Garder une carte prépayée « en secours » dans un tiroir sans jamais la recharger expose donc à perdre son numéro. La durée maximale d’inactivité acceptée varie d’un opérateur à l’autre, et cette information figure rarement en évidence sur les pages commerciales.
- Vérifiez dans les conditions générales la durée d’inactivité tolérée avant coupure de la ligne, pas seulement la validité du crédit.
- Une recharge minimale, même de quelques euros, tous les deux ou trois mois suffit généralement à maintenir la ligne active.
- Si vous recevez un SMS d’alerte de l’opérateur concernant l’inactivité de votre ligne, rechargez immédiatement pour éviter la résiliation.
Prépayée ou petit forfait bloqué : tableau comparatif par profil d’usage
La frontière entre carte prépayée et forfait sans engagement s’est brouillée. Plusieurs opérateurs proposent désormais des forfaits prépayés avec prélèvement automatique, qui empruntent aux deux modèles. Le tableau ci-dessous oppose les deux formules sur les critères qui comptent pour un usage occasionnel.
| Critère | Carte prépayée classique | Petit forfait bloqué (sans engagement) |
|---|---|---|
| Engagement | Aucun | Aucun (résiliable chaque mois) |
| Coût mensuel minimum | Variable (recharge ponctuelle) | Fixe, souvent autour de quelques euros par mois |
| Data incluse | Limitée ou absente selon la recharge | Enveloppe définie (souvent plusieurs Go) |
| Risque de hors-forfait | Élevé si crédit épuisé (tarif à l’unité) | Nul (usage bloqué au plafond) |
| Conservation du numéro | Menacée en cas d’inactivité | Assurée tant que le forfait est actif |
| Portabilité du numéro | Possible (code RIO) | Possible (code RIO) |
Pour un usage inférieur à quelques appels par mois sans data, la carte prépayée reste moins chère.
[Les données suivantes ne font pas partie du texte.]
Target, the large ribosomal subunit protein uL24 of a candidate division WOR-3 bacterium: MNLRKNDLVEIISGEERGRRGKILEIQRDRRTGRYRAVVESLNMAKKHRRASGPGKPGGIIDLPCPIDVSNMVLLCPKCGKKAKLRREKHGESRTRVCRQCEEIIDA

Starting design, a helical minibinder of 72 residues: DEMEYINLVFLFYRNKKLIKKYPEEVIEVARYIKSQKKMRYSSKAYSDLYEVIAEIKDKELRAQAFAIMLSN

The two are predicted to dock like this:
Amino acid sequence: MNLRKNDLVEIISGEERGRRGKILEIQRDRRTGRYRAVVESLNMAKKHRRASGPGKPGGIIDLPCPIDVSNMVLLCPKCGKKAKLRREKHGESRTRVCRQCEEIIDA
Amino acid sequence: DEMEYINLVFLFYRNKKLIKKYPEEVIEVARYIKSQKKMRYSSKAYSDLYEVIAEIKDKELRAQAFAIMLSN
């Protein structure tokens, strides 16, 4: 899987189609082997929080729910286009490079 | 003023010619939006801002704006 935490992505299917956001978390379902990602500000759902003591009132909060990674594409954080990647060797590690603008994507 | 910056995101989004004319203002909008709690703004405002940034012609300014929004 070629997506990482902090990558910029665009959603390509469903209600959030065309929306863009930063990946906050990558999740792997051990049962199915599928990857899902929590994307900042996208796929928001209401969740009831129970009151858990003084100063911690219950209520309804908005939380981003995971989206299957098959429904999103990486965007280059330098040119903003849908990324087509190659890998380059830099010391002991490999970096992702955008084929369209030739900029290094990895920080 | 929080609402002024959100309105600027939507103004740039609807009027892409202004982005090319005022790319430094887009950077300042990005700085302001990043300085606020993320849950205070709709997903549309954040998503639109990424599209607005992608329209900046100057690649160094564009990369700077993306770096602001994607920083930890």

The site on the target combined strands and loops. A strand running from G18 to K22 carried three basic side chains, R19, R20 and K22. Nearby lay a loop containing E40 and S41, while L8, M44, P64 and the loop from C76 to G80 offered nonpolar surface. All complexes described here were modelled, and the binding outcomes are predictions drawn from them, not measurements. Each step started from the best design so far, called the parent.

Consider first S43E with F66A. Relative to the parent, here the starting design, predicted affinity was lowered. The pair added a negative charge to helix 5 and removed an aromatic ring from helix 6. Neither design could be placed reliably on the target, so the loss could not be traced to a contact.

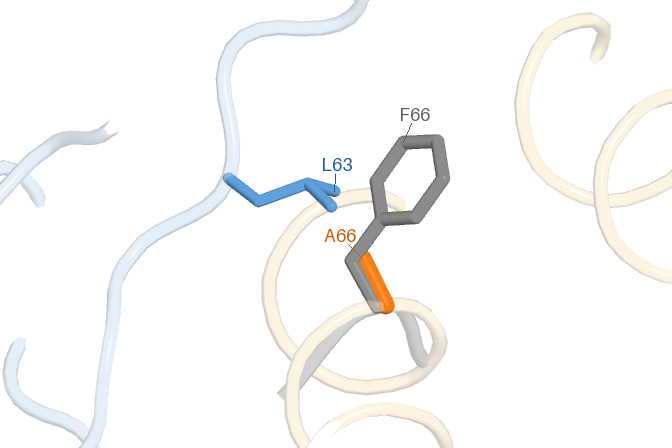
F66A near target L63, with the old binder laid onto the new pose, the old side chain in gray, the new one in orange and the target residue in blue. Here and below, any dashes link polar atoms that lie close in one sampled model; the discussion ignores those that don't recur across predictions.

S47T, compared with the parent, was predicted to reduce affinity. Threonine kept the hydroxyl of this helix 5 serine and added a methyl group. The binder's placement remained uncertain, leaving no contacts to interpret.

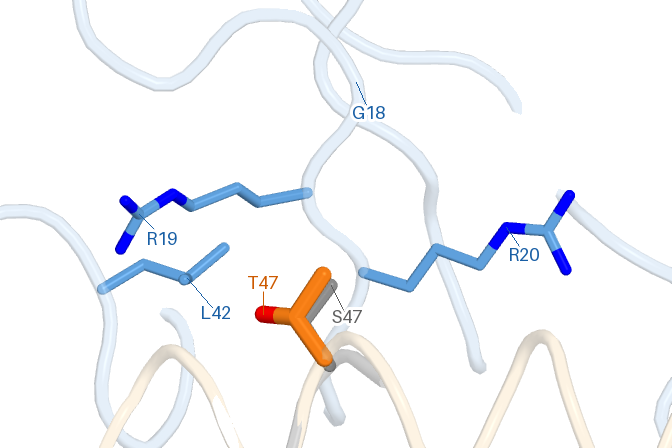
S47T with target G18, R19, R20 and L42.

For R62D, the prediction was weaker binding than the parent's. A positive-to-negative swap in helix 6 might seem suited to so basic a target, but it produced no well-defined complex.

Dès que la consommation de données entre en jeu, même modeste, un petit forfait bloqué revient souvent moins cher au giga que la recharge prépayée.

Carte SIM prépayée pour l’étranger : surcoûts et alternatives data
Utiliser une carte prépayée française à l’étranger (hors Union européenne) génère des frais d’itinérance qui peuvent rendre la facture disproportionnée. Selon une enquête relayée par Sud Radio, un tiers des voyageurs français se font piéger par les surcoûts liés aux cartes SIM à l’étranger.
En zone UE/DOM, la réglementation plafonne les frais, et la plupart des recharges incluent une enveloppe data utilisable dans ces zones. Hors UE, la situation change radicalement : le prix du Mo peut être multiplié par dix ou plus, sans alerte systématique de l’opérateur.
Deux précautions réduisent le risque :
- Désactivez les données mobiles en itinérance avant de quitter la zone UE, directement dans les réglages du smartphone.
- Pour un séjour hors Europe, une carte SIM prépayée locale ou un pass data spécifique voyage coûte nettement moins qu’une utilisation en itinérance sur votre ligne française.
- Certains opérateurs comme Lebara ou Lycamobile proposent des recharges internationales ciblées par destination, à comparer avec le tarif itinérance de votre carte principale.
Validité du crédit et date d’expiration : deux notions à distinguer
La validité du crédit désigne la période pendant laquelle les minutes, SMS ou Mo achetés restent utilisables. La date d’expiration de la ligne, elle, marque le moment où l’opérateur peut couper définitivement l’accès au numéro. Confondre les deux mène à une mauvaise surprise.
Un crédit expiré ne signifie pas toujours une ligne coupée. L’opérateur peut maintenir la ligne en réception seule pendant plusieurs semaines, voire plusieurs mois. En revanche, une fois la ligne résiliée pour inactivité, le numéro est perdu et la portabilité n’est plus possible.
Avant d’acheter une carte prépayée pour mobile, lisez les conditions générales jusqu’à la clause relative à la durée de conservation de la ligne. C’est le paramètre le plus sous-estimé, et celui qui transforme une solution économique en perte sèche de numéro.